■ Goal of the exercise ■
A faithful repeat of all the records, with no image kept, is the required answer.

■ Data listing ■
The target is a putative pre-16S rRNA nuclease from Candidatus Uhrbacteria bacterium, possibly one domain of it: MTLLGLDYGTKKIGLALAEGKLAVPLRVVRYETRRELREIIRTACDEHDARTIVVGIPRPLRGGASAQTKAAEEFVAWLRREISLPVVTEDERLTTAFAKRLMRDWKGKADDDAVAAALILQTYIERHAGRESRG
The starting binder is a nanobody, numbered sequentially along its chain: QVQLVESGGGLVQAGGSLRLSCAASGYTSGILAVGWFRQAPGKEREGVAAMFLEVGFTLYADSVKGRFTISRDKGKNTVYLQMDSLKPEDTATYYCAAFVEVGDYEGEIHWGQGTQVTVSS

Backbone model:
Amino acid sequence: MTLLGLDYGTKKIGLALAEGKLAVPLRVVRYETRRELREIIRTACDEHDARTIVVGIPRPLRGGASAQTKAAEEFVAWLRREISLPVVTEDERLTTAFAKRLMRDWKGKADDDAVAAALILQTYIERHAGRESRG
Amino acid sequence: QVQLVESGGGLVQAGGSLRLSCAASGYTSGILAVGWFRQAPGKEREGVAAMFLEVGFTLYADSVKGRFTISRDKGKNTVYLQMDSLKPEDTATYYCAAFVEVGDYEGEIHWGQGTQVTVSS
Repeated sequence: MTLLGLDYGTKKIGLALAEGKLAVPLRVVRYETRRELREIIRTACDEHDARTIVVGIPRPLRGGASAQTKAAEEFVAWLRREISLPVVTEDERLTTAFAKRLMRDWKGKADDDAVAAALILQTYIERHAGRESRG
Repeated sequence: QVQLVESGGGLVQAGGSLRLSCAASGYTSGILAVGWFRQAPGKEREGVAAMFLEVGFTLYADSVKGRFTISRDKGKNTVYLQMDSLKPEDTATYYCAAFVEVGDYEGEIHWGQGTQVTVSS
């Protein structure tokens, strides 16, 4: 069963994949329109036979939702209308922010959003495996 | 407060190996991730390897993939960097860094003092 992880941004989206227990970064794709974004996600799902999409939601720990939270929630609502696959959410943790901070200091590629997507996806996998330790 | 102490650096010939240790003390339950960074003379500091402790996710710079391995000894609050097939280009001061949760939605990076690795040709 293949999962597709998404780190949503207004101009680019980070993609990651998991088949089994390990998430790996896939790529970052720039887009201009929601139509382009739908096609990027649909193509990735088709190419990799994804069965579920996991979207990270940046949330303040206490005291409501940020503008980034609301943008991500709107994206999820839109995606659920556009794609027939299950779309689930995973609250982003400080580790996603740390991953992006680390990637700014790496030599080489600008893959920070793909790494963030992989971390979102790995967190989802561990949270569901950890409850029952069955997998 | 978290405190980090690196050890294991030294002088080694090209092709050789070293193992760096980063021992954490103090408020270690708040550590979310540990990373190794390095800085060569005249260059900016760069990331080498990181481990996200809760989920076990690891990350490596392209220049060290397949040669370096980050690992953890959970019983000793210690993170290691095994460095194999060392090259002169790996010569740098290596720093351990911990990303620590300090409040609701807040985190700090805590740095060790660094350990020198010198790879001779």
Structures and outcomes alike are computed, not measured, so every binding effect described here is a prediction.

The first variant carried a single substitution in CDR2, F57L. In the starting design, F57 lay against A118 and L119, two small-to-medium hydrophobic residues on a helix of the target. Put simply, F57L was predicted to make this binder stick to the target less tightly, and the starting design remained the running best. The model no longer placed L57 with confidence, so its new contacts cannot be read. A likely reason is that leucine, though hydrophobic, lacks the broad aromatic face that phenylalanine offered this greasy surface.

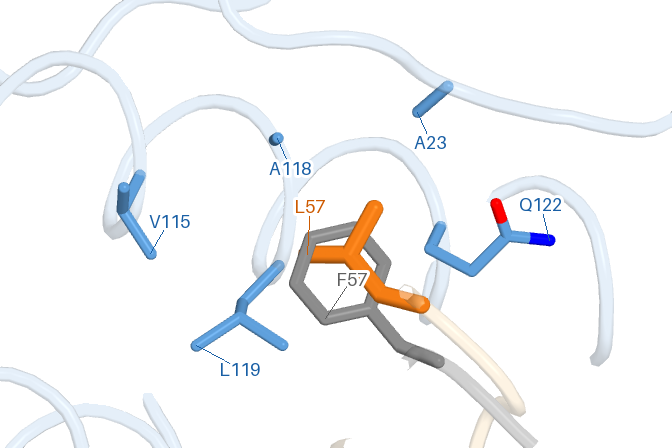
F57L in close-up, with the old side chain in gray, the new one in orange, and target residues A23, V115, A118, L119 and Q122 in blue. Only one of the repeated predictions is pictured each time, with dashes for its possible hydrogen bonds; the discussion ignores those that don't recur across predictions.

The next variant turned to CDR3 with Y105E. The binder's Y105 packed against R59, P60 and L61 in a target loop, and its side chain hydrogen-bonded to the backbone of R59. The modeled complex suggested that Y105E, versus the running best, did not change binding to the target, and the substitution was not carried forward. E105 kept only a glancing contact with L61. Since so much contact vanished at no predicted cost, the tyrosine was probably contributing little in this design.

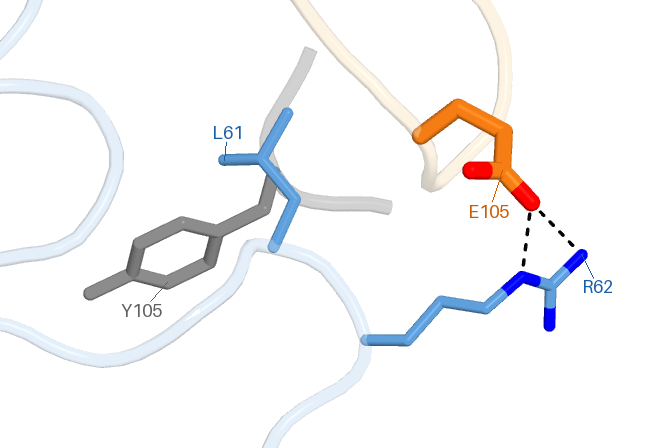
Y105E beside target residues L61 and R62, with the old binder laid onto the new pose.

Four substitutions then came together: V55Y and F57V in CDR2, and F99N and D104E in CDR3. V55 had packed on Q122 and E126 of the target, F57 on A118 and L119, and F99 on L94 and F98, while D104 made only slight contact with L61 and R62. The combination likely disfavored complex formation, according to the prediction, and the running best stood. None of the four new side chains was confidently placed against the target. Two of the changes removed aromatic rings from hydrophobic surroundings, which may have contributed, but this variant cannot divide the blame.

■ Exercise response ■
The target is a putative pre-16S rRNA nuclease from Candidatus Uhrbacteria bacterium, possibly one domain of it: MTLLGLDYGTKKIGLALAEGKLAVPLRVVRYETRRELREIIRTACDEHDARTIVVGIPRPLRGGASAQTKAAEEFVAWLRREISLPVVTEDERLTTAFAKRLMRDWKGKADDDAVAAALILQTYIERHAGRESRG
The starting binder is a nanobody, numbered sequentially along its chain: QVQLVESGGGLVQAGGSLRLSCAASGYTSGILAVGWFRQAPGKEREGVAAMFLEVGFTLYADSVKGRFTISRDKGKNTVYLQMDSLKPEDTATYYCAAFVEVGDYEGEIHWGQGTQVTVSS

Backbone model:
Amino acid sequence: MTLLGLDYGTKKIGLALAEGKLAVPLRVVRYETRRELREIIRTACDEHDARTIVVGIPRPLRGGASAQTKAAEEFVAWLRREISLPVVTEDERLTTAFAKRLMRDWKGKADDDAVAAALILQTYIERHAGRESRG
Amino acid sequence: QVQLVESGGGLVQAGGSLRLSCAASGYTSGILAVGWFRQAPGKEREGVAAMFLEVGFTLYADSVKGRFTISRDKGKNTVYLQMDSLKPEDTATYYCAAFVEVGDYEGEIHWGQGTQVTVSS
Repeated sequence: MTLLGLDYGTKKIGLALAEGKLAVPLRVVRYETRRELREIIRTACDEHDARTIVVGIPRPLRGGASAQTKAAEEFVAWLRREISLPVVTEDERLTTAFAKRLMRDWKGKADDDAVAAALILQTYIERHAGRESRG
Repeated sequence: QVQLVESGGGLVQAGGSLRLSCAASGYTSGILAVGWFRQAPGKEREGVAAMFLEVGFTLYADSVKGRFTISRDKGKNTVYLQMDSLKPEDTATYYCAAFVEVGDYEGEIHWGQGTQVTVSS
């Protein structure tokens, strides 16, 4: 069963994949329109036979939702209308922010959003495996 | 407060190996991730390897993939960097860094003092 992880941004989206227990970064794709974004996600799902999409939601720990939270929630609502696959959410943790901070200091590629997507996806996998330790 | 102490650096010939240790003390339950960074003379500091402790996710710079391995000894609050097939280009001061949760939605990076690795040709 293949999962597709998404780190949503207004101009680019980070993609990651998991088949089994390990998430790996896939790529970052720039887009201009929601139509382009739908096609990027649909193509990735088709190419990799994804069965579920996991979207990270940046949330303040206490005291409501940020503008980034609301943008991500709107994206999820839109995606659920556009794609027939299950779309689930995973609250982003400080580790996603740390991953992006680390990637700014790496030599080489600008893959920070793909790494963030992989971390979102790995967190989802561990949270569901950890409850029952069955997998 | 978290405190980090690196050890294991030294002088080694090209092709050789070293193992760096980063021992954490103090408020270690708040550590979310540990990373190794390095800085060569005249260059900016760069990331080498990181481990996200809760989920076990690891990350490596392209220049060290397949040669370096980050690992953890959970019983000793210690993170290691095994460095194999060392090259002169790996010569740098290596720093351990911990990303620590300090409040609701807040985190700090805590740095060790660094350990020198010198790879001779």
Structures and outcomes alike are computed, not measured, so every binding effect described here is a prediction.

The first variant carried a single substitution in CDR2, F57L. In the starting design, F57 lay against A118 and L119, two small-to-medium hydrophobic residues on a helix of the target. Put simply, F57L was predicted to make this binder stick to the target less tightly, and the starting design remained the running best. The model no longer placed L57 with confidence, so its new contacts cannot be read. A likely reason is that leucine, though hydrophobic, lacks the broad aromatic face that phenylalanine offered this greasy surface.

F57L in close-up, with the old side chain in gray, the new one in orange, and target residues A23, V115, A118, L119 and Q122 in blue. Only one of the repeated predictions is pictured each time, with dashes for its possible hydrogen bonds; the discussion ignores those that don't recur across predictions.

The next variant turned to CDR3 with Y105E. The binder's Y105 packed against R59, P60 and L61 in a target loop, and its side chain hydrogen-bonded to the backbone of R59. The modeled complex suggested that Y105E, versus the running best, did not change binding to the target, and the substitution was not carried forward. E105 kept only a glancing contact with L61. Since so much contact vanished at no predicted cost, the tyrosine was probably contributing little in this design.

Y105E beside target residues L61 and R62, with the old binder laid onto the new pose.

Four substitutions then came together: V55Y and F57V in CDR2, and F99N and D104E in CDR3. V55 had packed on Q122 and E126 of the target, F57 on A118 and L119, and F99 on L94 and F98, while D104 made only slight contact with L61 and R62. The combination likely disfavored complex formation, according to the prediction, and the running best stood. None of the four new side chains was confidently placed against the target. Two of the changes removed aromatic rings from hydrophobic surroundings, which may have contributed, but this variant cannot divide the blame.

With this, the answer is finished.